--- Supplied entries ---
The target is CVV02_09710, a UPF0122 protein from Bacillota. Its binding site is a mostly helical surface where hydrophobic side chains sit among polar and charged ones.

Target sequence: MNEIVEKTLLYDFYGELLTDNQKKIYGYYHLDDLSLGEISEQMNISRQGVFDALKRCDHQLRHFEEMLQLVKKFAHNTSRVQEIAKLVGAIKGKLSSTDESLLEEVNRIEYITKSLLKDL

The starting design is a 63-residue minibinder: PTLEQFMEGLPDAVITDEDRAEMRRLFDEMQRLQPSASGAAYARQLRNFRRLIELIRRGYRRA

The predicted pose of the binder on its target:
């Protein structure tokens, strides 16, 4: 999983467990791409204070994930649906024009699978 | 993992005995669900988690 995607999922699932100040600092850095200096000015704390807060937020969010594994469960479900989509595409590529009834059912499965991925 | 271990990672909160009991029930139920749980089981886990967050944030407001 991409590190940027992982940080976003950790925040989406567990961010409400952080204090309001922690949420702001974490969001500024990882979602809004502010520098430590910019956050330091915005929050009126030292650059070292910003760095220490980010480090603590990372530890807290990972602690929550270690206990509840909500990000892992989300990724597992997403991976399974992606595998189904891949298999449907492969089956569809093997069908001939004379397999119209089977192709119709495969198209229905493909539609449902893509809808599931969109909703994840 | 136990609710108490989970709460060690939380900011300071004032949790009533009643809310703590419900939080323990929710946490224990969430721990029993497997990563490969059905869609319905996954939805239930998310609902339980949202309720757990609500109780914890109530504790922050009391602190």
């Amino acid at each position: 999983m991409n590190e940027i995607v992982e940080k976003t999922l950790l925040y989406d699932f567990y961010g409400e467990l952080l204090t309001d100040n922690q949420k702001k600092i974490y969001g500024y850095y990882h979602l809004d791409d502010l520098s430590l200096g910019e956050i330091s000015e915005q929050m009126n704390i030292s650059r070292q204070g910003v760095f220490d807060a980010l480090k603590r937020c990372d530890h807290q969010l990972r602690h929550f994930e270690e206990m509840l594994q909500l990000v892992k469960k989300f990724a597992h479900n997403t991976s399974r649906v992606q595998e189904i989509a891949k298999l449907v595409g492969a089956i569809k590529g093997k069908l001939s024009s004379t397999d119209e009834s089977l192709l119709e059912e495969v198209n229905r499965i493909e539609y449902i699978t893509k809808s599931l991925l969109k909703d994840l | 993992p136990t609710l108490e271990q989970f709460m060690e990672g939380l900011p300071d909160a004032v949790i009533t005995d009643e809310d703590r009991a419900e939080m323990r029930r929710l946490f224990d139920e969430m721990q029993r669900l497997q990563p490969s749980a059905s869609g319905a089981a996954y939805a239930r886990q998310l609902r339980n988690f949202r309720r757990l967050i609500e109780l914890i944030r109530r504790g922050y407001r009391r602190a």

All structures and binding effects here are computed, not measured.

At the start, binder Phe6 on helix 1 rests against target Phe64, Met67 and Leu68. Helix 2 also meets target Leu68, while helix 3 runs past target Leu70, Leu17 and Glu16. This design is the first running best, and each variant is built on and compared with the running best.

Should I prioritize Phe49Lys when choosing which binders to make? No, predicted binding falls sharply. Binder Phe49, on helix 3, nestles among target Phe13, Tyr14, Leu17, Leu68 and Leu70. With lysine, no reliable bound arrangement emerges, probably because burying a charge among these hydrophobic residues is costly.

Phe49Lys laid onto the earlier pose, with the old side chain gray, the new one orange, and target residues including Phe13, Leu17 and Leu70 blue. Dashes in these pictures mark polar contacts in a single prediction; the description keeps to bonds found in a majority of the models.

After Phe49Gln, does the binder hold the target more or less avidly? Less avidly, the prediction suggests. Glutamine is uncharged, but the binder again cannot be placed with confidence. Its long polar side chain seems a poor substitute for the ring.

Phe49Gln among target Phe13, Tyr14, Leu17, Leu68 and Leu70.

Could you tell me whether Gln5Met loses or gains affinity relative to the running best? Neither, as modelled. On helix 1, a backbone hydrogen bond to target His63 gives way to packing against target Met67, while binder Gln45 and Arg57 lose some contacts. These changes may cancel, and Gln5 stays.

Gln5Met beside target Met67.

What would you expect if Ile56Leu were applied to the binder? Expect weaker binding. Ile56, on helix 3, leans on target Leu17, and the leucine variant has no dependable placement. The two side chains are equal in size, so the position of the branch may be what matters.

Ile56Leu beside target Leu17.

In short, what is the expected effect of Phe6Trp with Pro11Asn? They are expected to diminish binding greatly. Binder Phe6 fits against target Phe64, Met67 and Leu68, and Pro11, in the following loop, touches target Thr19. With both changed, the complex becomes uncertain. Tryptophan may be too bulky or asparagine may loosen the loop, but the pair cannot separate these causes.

--- Exercise details ---
All lines above should be output verbatim.

--- Output ---
The target is CVV02_09710, a UPF0122 protein from Bacillota. Its binding site is a mostly helical surface where hydrophobic side chains sit among polar and charged ones.

Target sequence: MNEIVEKTLLYDFYGELLTDNQKKIYGYYHLDDLSLGEISEQMNISRQGVFDALKRCDHQLRHFEEMLQLVKKFAHNTSRVQEIAKLVGAIKGKLSSTDESLLEEVNRIEYITKSLLKDL

The starting design is a 63-residue minibinder: PTLEQFMEGLPDAVITDEDRAEMRRLFDEMQRLQPSASGAAYARQLRNFRRLIELIRRGYRRA

The predicted pose of the binder on its target:
């Protein structure tokens, strides 16, 4: 999983467990791409204070994930649906024009699978 | 993992005995669900988690 995607999922699932100040600092850095200096000015704390807060937020969010594994469960479900989509595409590529009834059912499965991925 | 271990990672909160009991029930139920749980089981886990967050944030407001 991409590190940027992982940080976003950790925040989406567990961010409400952080204090309001922690949420702001974490969001500024990882979602809004502010520098430590910019956050330091915005929050009126030292650059070292910003760095220490980010480090603590990372530890807290990972602690929550270690206990509840909500990000892992989300990724597992997403991976399974992606595998189904891949298999449907492969089956569809093997069908001939004379397999119209089977192709119709495969198209229905493909539609449902893509809808599931969109909703994840 | 136990609710108490989970709460060690939380900011300071004032949790009533009643809310703590419900939080323990929710946490224990969430721990029993497997990563490969059905869609319905996954939805239930998310609902339980949202309720757990609500109780914890109530504790922050009391602190």
């Amino acid at each position: 999983m991409n590190e940027i995607v992982e940080k976003t999922l950790l925040y989406d699932f567990y961010g409400e467990l952080l204090t309001d100040n922690q949420k702001k600092i974490y969001g500024y850095y990882h979602l809004d791409d502010l520098s430590l200096g910019e956050i330091s000015e915005q929050m009126n704390i030292s650059r070292q204070g910003v760095f220490d807060a980010l480090k603590r937020c990372d530890h807290q969010l990972r602690h929550f994930e270690e206990m509840l594994q909500l990000v892992k469960k989300f990724a597992h479900n997403t991976s399974r649906v992606q595998e189904i989509a891949k298999l449907v595409g492969a089956i569809k590529g093997k069908l001939s024009s004379t397999d119209e009834s089977l192709l119709e059912e495969v198209n229905r499965i493909e539609y449902i699978t893509k809808s599931l991925l969109k909703d994840l | 993992p136990t609710l108490e271990q989970f709460m060690e990672g939380l900011p300071d909160a004032v949790i009533t005995d009643e809310d703590r009991a419900e939080m323990r029930r929710l946490f224990d139920e969430m721990q029993r669900l497997q990563p490969s749980a059905s869609g319905a089981a996954y939805a239930r886990q998310l609902r339980n988690f949202r309720r757990l967050i609500e109780l914890i944030r109530r504790g922050y407001r009391r602190a």

All structures and binding effects here are computed, not measured.

At the start, binder Phe6 on helix 1 rests against target Phe64, Met67 and Leu68. Helix 2 also meets target Leu68, while helix 3 runs past target Leu70, Leu17 and Glu16. This design is the first running best, and each variant is built on and compared with the running best.

Should I prioritize Phe49Lys when choosing which binders to make? No, predicted binding falls sharply. Binder Phe49, on helix 3, nestles among target Phe13, Tyr14, Leu17, Leu68 and Leu70. With lysine, no reliable bound arrangement emerges, probably because burying a charge among these hydrophobic residues is costly.

Phe49Lys laid onto the earlier pose, with the old side chain gray, the new one orange, and target residues including Phe13, Leu17 and Leu70 blue. Dashes in these pictures mark polar contacts in a single prediction; the description keeps to bonds found in a majority of the models.

After Phe49Gln, does the binder hold the target more or less avidly? Less avidly, the prediction suggests. Glutamine is uncharged, but the binder again cannot be placed with confidence. Its long polar side chain seems a poor substitute for the ring.

Phe49Gln among target Phe13, Tyr14, Leu17, Leu68 and Leu70.

Could you tell me whether Gln5Met loses or gains affinity relative to the running best? Neither, as modelled. On helix 1, a backbone hydrogen bond to target His63 gives way to packing against target Met67, while binder Gln45 and Arg57 lose some contacts. These changes may cancel, and Gln5 stays.

Gln5Met beside target Met67.

What would you expect if Ile56Leu were applied to the binder? Expect weaker binding. Ile56, on helix 3, leans on target Leu17, and the leucine variant has no dependable placement. The two side chains are equal in size, so the position of the branch may be what matters.

Ile56Leu beside target Leu17.

In short, what is the expected effect of Phe6Trp with Pro11Asn? They are expected to diminish binding greatly. Binder Phe6 fits against target Phe64, Met67 and Leu68, and Pro11, in the following loop, touches target Thr19. With both changed, the complex becomes uncertain. Tryptophan may be too bulky or asparagine may loosen the loop, but the pair cannot separate these causes.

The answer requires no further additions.